### What you have to do
Scan the entries for lines with the word "charge" and copy those lines.

* * *

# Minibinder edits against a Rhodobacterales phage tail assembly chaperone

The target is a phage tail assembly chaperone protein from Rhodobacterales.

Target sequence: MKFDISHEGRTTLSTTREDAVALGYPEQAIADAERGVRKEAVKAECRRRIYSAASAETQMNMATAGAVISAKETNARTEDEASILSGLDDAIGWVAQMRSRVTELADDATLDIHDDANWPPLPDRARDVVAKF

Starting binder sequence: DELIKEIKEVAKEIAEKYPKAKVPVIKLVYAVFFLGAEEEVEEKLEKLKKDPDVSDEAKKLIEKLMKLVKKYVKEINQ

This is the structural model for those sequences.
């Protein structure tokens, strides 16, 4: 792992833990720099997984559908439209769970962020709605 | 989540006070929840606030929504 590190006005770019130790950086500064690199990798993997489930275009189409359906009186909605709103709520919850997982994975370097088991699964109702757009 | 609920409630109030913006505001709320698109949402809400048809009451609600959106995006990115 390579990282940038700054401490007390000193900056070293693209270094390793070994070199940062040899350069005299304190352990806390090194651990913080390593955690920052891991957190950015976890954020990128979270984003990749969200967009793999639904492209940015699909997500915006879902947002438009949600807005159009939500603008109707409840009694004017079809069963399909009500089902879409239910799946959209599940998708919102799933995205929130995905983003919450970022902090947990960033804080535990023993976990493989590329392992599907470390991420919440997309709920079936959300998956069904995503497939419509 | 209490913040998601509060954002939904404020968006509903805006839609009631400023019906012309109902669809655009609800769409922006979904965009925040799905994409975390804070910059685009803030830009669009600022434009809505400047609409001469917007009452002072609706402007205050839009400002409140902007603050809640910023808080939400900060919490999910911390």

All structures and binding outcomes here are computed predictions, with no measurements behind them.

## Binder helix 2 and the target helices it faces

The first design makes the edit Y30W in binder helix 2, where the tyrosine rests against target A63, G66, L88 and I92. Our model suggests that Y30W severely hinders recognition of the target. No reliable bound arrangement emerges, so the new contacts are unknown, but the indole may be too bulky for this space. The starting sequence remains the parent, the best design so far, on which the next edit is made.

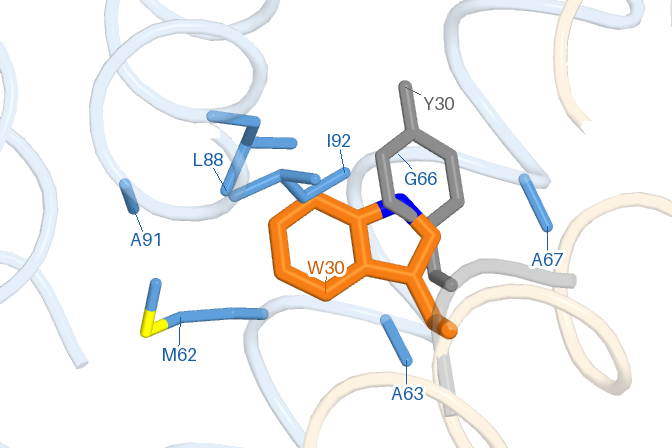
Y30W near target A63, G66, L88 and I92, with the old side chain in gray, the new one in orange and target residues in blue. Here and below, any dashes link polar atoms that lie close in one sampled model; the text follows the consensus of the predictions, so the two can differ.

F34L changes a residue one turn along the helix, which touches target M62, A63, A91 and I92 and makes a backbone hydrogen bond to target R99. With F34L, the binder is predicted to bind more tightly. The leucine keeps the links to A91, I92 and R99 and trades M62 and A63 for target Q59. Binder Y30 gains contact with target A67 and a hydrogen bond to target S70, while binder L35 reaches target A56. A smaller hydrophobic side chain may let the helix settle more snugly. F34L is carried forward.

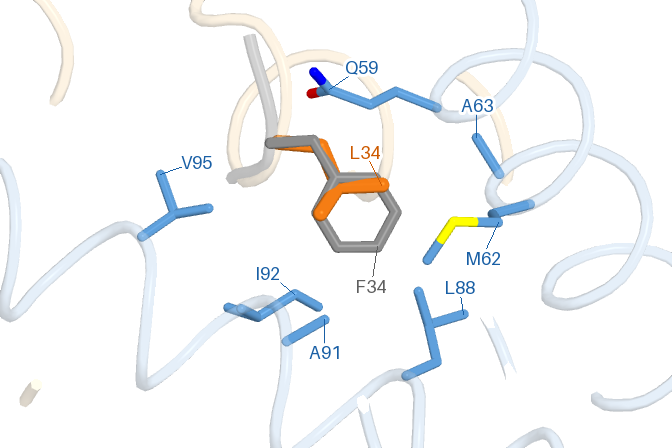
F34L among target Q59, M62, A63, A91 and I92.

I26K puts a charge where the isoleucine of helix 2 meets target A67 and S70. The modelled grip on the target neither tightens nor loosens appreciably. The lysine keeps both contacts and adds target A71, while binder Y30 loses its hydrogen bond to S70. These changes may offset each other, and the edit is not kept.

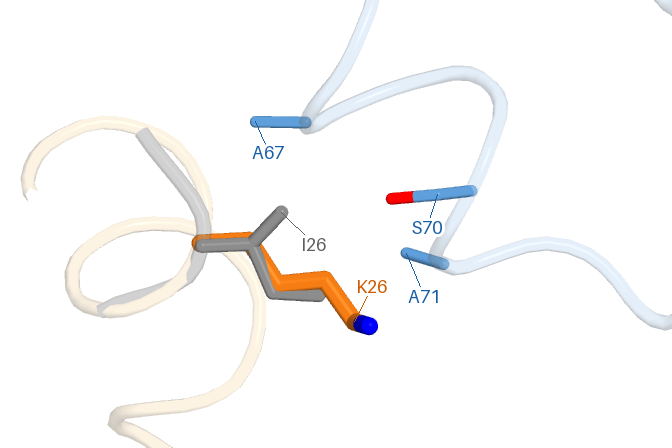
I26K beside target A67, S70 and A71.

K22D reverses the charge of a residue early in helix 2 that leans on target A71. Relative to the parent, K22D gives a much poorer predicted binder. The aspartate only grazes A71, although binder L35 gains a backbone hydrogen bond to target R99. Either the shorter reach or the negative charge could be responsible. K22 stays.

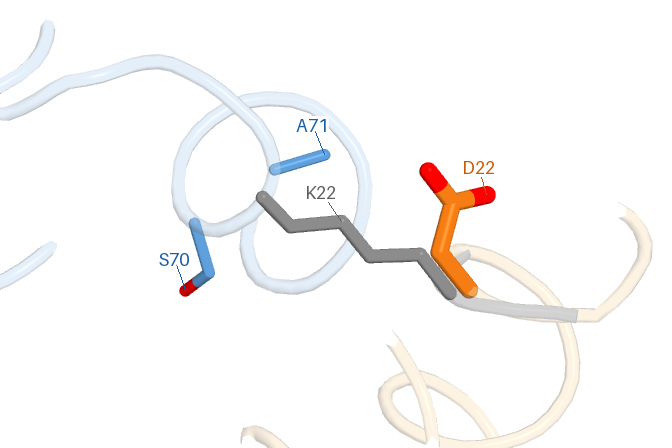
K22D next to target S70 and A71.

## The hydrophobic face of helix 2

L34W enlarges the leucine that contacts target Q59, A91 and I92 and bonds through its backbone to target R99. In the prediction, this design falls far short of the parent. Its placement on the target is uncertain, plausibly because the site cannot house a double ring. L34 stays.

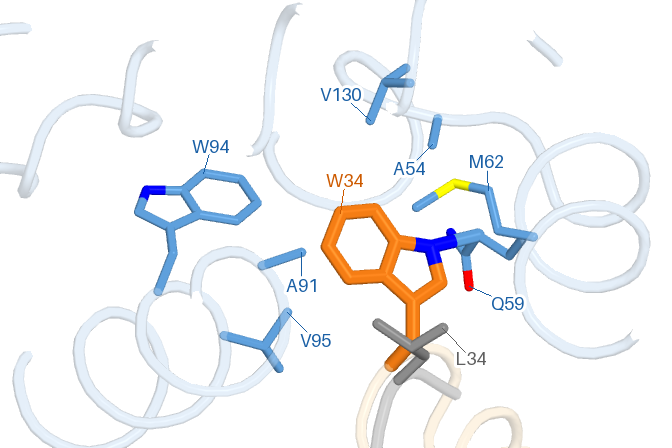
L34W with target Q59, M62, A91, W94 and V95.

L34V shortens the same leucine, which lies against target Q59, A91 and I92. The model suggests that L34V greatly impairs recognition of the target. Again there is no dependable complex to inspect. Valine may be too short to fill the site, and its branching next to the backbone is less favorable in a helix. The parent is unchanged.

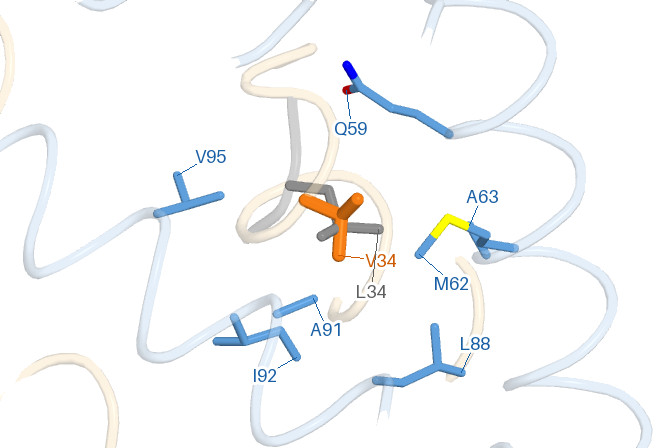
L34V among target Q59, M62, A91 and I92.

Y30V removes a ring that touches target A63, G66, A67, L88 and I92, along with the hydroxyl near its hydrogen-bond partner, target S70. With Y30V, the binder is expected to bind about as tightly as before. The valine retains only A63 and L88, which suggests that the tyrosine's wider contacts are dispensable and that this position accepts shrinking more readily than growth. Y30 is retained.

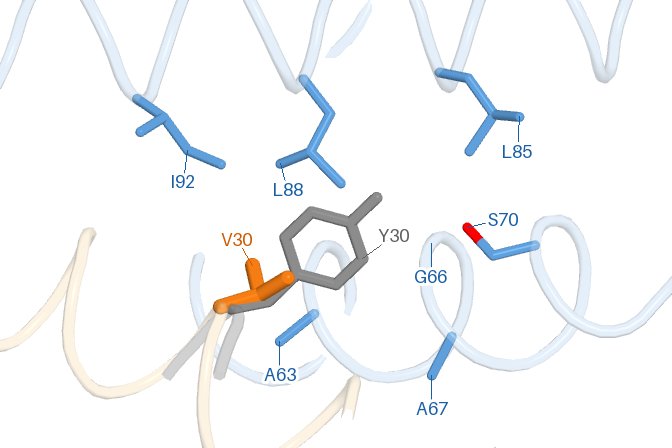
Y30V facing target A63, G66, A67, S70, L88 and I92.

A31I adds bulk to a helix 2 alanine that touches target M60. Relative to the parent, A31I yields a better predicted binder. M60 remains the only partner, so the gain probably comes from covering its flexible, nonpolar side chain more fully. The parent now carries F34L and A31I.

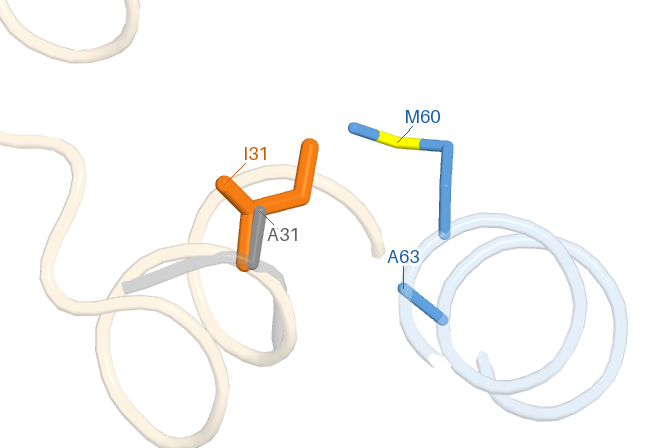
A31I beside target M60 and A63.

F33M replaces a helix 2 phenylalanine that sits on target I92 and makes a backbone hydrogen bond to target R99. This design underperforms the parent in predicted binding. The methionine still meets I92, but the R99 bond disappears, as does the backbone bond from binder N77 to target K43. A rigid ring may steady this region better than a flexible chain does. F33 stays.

* * *

### Exercise output
I26K puts a charge where the isoleucine of helix 2 meets target A67 and S70. The modelled grip on the target neither tightens nor loosens appreciably. The lysine keeps both contacts and adds target A71, while binder Y30 loses its hydrogen bond to S70. These changes may offset each other, and the edit is not kept.
K22D reverses the charge of a residue early in helix 2 that leans on target A71. Relative to the parent, K22D gives a much poorer predicted binder. The aspartate only grazes A71, although binder L35 gains a backbone hydrogen bond to target R99. Either the shorter reach or the negative charge could be responsible. K22 stays.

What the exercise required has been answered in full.